YOUR OBJECTIVE: All records that follow are to be output exactly.

STUDY MATERIAL:
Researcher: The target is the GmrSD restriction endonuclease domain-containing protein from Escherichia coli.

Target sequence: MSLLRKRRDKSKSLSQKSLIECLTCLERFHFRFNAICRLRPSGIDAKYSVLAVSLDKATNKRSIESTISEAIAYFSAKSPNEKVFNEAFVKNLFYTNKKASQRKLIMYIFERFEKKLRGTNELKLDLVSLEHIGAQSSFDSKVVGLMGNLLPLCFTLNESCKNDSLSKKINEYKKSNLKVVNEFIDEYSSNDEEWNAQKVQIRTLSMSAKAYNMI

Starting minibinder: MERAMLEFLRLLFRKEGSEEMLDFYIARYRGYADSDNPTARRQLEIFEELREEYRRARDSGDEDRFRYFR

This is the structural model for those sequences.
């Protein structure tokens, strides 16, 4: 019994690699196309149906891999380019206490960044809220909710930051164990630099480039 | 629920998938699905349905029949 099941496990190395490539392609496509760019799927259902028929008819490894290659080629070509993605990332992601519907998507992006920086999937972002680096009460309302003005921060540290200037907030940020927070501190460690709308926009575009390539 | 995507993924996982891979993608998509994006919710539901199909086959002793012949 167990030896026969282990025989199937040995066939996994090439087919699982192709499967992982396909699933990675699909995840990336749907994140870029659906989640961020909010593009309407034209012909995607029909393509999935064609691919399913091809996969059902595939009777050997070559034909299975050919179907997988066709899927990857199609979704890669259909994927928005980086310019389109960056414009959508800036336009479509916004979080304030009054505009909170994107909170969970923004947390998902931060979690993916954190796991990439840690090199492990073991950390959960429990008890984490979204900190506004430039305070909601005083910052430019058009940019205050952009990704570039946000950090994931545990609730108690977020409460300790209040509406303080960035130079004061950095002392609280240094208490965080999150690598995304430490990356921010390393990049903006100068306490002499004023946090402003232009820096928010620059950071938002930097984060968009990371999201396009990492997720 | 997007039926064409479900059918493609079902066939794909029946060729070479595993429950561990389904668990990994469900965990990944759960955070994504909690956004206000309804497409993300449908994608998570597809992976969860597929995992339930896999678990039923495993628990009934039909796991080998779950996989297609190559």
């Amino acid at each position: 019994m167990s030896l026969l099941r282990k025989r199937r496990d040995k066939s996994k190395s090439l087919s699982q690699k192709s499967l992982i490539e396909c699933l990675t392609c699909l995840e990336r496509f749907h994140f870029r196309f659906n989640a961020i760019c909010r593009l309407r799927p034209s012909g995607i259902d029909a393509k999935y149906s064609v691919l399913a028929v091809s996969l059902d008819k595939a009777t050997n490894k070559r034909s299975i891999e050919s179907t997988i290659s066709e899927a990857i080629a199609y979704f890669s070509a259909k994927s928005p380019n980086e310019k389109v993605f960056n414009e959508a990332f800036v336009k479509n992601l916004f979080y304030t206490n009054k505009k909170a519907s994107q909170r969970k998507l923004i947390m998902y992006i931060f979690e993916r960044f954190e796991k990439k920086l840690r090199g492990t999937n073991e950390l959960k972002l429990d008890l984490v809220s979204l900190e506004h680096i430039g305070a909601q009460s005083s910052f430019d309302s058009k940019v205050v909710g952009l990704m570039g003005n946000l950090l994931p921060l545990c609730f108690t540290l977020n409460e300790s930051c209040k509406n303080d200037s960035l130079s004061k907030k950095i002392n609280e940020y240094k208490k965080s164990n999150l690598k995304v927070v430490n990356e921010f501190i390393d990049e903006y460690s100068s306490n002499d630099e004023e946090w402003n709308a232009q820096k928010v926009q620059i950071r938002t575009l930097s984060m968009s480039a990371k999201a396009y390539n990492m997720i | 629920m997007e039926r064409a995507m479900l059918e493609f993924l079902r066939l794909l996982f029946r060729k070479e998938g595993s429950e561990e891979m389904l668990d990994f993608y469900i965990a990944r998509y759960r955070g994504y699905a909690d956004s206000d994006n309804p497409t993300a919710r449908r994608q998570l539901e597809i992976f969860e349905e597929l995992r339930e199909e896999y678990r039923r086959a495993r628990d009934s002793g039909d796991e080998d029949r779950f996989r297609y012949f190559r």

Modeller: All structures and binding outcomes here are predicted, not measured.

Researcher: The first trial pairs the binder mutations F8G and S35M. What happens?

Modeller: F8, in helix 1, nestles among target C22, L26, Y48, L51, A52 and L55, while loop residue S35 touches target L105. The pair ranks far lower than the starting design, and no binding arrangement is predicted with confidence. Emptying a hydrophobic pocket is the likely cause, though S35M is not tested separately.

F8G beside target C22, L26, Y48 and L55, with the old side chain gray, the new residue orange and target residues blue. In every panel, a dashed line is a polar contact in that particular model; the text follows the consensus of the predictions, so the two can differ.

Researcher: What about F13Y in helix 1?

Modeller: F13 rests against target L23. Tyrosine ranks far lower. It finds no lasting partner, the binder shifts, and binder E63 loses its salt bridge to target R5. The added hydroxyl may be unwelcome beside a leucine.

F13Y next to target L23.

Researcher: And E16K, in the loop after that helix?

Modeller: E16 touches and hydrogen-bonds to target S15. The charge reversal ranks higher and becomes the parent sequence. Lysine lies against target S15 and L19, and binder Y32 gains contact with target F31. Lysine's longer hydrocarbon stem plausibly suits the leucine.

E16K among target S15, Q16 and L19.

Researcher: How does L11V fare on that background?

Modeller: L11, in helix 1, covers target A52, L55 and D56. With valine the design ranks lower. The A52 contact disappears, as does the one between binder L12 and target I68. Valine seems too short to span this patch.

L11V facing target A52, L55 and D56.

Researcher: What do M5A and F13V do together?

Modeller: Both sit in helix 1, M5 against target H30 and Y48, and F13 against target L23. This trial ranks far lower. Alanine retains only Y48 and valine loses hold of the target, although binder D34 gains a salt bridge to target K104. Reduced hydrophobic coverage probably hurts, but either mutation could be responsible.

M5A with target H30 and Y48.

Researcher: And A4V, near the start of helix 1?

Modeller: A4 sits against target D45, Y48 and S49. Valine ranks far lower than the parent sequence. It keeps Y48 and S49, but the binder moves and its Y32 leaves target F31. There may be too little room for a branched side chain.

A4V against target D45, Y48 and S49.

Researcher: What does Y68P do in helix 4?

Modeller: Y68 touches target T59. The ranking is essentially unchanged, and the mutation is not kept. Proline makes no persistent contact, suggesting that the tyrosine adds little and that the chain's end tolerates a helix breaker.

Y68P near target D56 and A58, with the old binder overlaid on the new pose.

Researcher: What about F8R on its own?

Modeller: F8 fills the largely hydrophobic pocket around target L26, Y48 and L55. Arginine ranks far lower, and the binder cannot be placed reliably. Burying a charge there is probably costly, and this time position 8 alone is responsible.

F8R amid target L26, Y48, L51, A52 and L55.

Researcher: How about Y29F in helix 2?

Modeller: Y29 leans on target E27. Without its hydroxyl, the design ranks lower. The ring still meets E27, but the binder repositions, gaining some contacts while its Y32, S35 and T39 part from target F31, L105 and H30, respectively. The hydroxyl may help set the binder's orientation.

FINISHED TASK:
Researcher: The target is the GmrSD restriction endonuclease domain-containing protein from Escherichia coli.

Target sequence: MSLLRKRRDKSKSLSQKSLIECLTCLERFHFRFNAICRLRPSGIDAKYSVLAVSLDKATNKRSIESTISEAIAYFSAKSPNEKVFNEAFVKNLFYTNKKASQRKLIMYIFERFEKKLRGTNELKLDLVSLEHIGAQSSFDSKVVGLMGNLLPLCFTLNESCKNDSLSKKINEYKKSNLKVVNEFIDEYSSNDEEWNAQKVQIRTLSMSAKAYNMI

Starting minibinder: MERAMLEFLRLLFRKEGSEEMLDFYIARYRGYADSDNPTARRQLEIFEELREEYRRARDSGDEDRFRYFR

This is the structural model for those sequences.
């Protein structure tokens, strides 16, 4: 019994690699196309149906891999380019206490960044809220909710930051164990630099480039 | 629920998938699905349905029949 099941496990190395490539392609496509760019799927259902028929008819490894290659080629070509993605990332992601519907998507992006920086999937972002680096009460309302003005921060540290200037907030940020927070501190460690709308926009575009390539 | 995507993924996982891979993608998509994006919710539901199909086959002793012949 167990030896026969282990025989199937040995066939996994090439087919699982192709499967992982396909699933990675699909995840990336749907994140870029659906989640961020909010593009309407034209012909995607029909393509999935064609691919399913091809996969059902595939009777050997070559034909299975050919179907997988066709899927990857199609979704890669259909994927928005980086310019389109960056414009959508800036336009479509916004979080304030009054505009909170994107909170969970923004947390998902931060979690993916954190796991990439840690090199492990073991950390959960429990008890984490979204900190506004430039305070909601005083910052430019058009940019205050952009990704570039946000950090994931545990609730108690977020409460300790209040509406303080960035130079004061950095002392609280240094208490965080999150690598995304430490990356921010390393990049903006100068306490002499004023946090402003232009820096928010620059950071938002930097984060968009990371999201396009990492997720 | 997007039926064409479900059918493609079902066939794909029946060729070479595993429950561990389904668990990994469900965990990944759960955070994504909690956004206000309804497409993300449908994608998570597809992976969860597929995992339930896999678990039923495993628990009934039909796991080998779950996989297609190559």
């Amino acid at each position: 019994m167990s030896l026969l099941r282990k025989r199937r496990d040995k066939s996994k190395s090439l087919s699982q690699k192709s499967l992982i490539e396909c699933l990675t392609c699909l995840e990336r496509f749907h994140f870029r196309f659906n989640a961020i760019c909010r593009l309407r799927p034209s012909g995607i259902d029909a393509k999935y149906s064609v691919l399913a028929v091809s996969l059902d008819k595939a009777t050997n490894k070559r034909s299975i891999e050919s179907t997988i290659s066709e899927a990857i080629a199609y979704f890669s070509a259909k994927s928005p380019n980086e310019k389109v993605f960056n414009e959508a990332f800036v336009k479509n992601l916004f979080y304030t206490n009054k505009k909170a519907s994107q909170r969970k998507l923004i947390m998902y992006i931060f979690e993916r960044f954190e796991k990439k920086l840690r090199g492990t999937n073991e950390l959960k972002l429990d008890l984490v809220s979204l900190e506004h680096i430039g305070a909601q009460s005083s910052f430019d309302s058009k940019v205050v909710g952009l990704m570039g003005n946000l950090l994931p921060l545990c609730f108690t540290l977020n409460e300790s930051c209040k509406n303080d200037s960035l130079s004061k907030k950095i002392n609280e940020y240094k208490k965080s164990n999150l690598k995304v927070v430490n990356e921010f501190i390393d990049e903006y460690s100068s306490n002499d630099e004023e946090w402003n709308a232009q820096k928010v926009q620059i950071r938002t575009l930097s984060m968009s480039a990371k999201a396009y390539n990492m997720i | 629920m997007e039926r064409a995507m479900l059918e493609f993924l079902r066939l794909l996982f029946r060729k070479e998938g595993s429950e561990e891979m389904l668990d990994f993608y469900i965990a990944r998509y759960r955070g994504y699905a909690d956004s206000d994006n309804p497409t993300a919710r449908r994608q998570l539901e597809i992976f969860e349905e597929l995992r339930e199909e896999y678990r039923r086959a495993r628990d009934s002793g039909d796991e080998d029949r779950f996989r297609y012949f190559r």

Modeller: All structures and binding outcomes here are predicted, not measured.

Researcher: The first trial pairs the binder mutations F8G and S35M. What happens?

Modeller: F8, in helix 1, nestles among target C22, L26, Y48, L51, A52 and L55, while loop residue S35 touches target L105. The pair ranks far lower than the starting design, and no binding arrangement is predicted with confidence. Emptying a hydrophobic pocket is the likely cause, though S35M is not tested separately.

F8G beside target C22, L26, Y48 and L55, with the old side chain gray, the new residue orange and target residues blue. In every panel, a dashed line is a polar contact in that particular model; the text follows the consensus of the predictions, so the two can differ.

Researcher: What about F13Y in helix 1?

Modeller: F13 rests against target L23. Tyrosine ranks far lower. It finds no lasting partner, the binder shifts, and binder E63 loses its salt bridge to target R5. The added hydroxyl may be unwelcome beside a leucine.

F13Y next to target L23.

Researcher: And E16K, in the loop after that helix?

Modeller: E16 touches and hydrogen-bonds to target S15. The charge reversal ranks higher and becomes the parent sequence. Lysine lies against target S15 and L19, and binder Y32 gains contact with target F31. Lysine's longer hydrocarbon stem plausibly suits the leucine.

E16K among target S15, Q16 and L19.

Researcher: How does L11V fare on that background?

Modeller: L11, in helix 1, covers target A52, L55 and D56. With valine the design ranks lower. The A52 contact disappears, as does the one between binder L12 and target I68. Valine seems too short to span this patch.

L11V facing target A52, L55 and D56.

Researcher: What do M5A and F13V do together?

Modeller: Both sit in helix 1, M5 against target H30 and Y48, and F13 against target L23. This trial ranks far lower. Alanine retains only Y48 and valine loses hold of the target, although binder D34 gains a salt bridge to target K104. Reduced hydrophobic coverage probably hurts, but either mutation could be responsible.

M5A with target H30 and Y48.

Researcher: And A4V, near the start of helix 1?

Modeller: A4 sits against target D45, Y48 and S49. Valine ranks far lower than the parent sequence. It keeps Y48 and S49, but the binder moves and its Y32 leaves target F31. There may be too little room for a branched side chain.

A4V against target D45, Y48 and S49.

Researcher: What does Y68P do in helix 4?

Modeller: Y68 touches target T59. The ranking is essentially unchanged, and the mutation is not kept. Proline makes no persistent contact, suggesting that the tyrosine adds little and that the chain's end tolerates a helix breaker.

Y68P near target D56 and A58, with the old binder overlaid on the new pose.

Researcher: What about F8R on its own?

Modeller: F8 fills the largely hydrophobic pocket around target L26, Y48 and L55. Arginine ranks far lower, and the binder cannot be placed reliably. Burying a charge there is probably costly, and this time position 8 alone is responsible.

F8R amid target L26, Y48, L51, A52 and L55.

Researcher: How about Y29F in helix 2?

Modeller: Y29 leans on target E27. Without its hydroxyl, the design ranks lower. The ring still meets E27, but the binder repositions, gaining some contacts while its Y32, S35 and T39 part from target F31, L105 and H30, respectively. The hydroxyl may help set the binder's orientation.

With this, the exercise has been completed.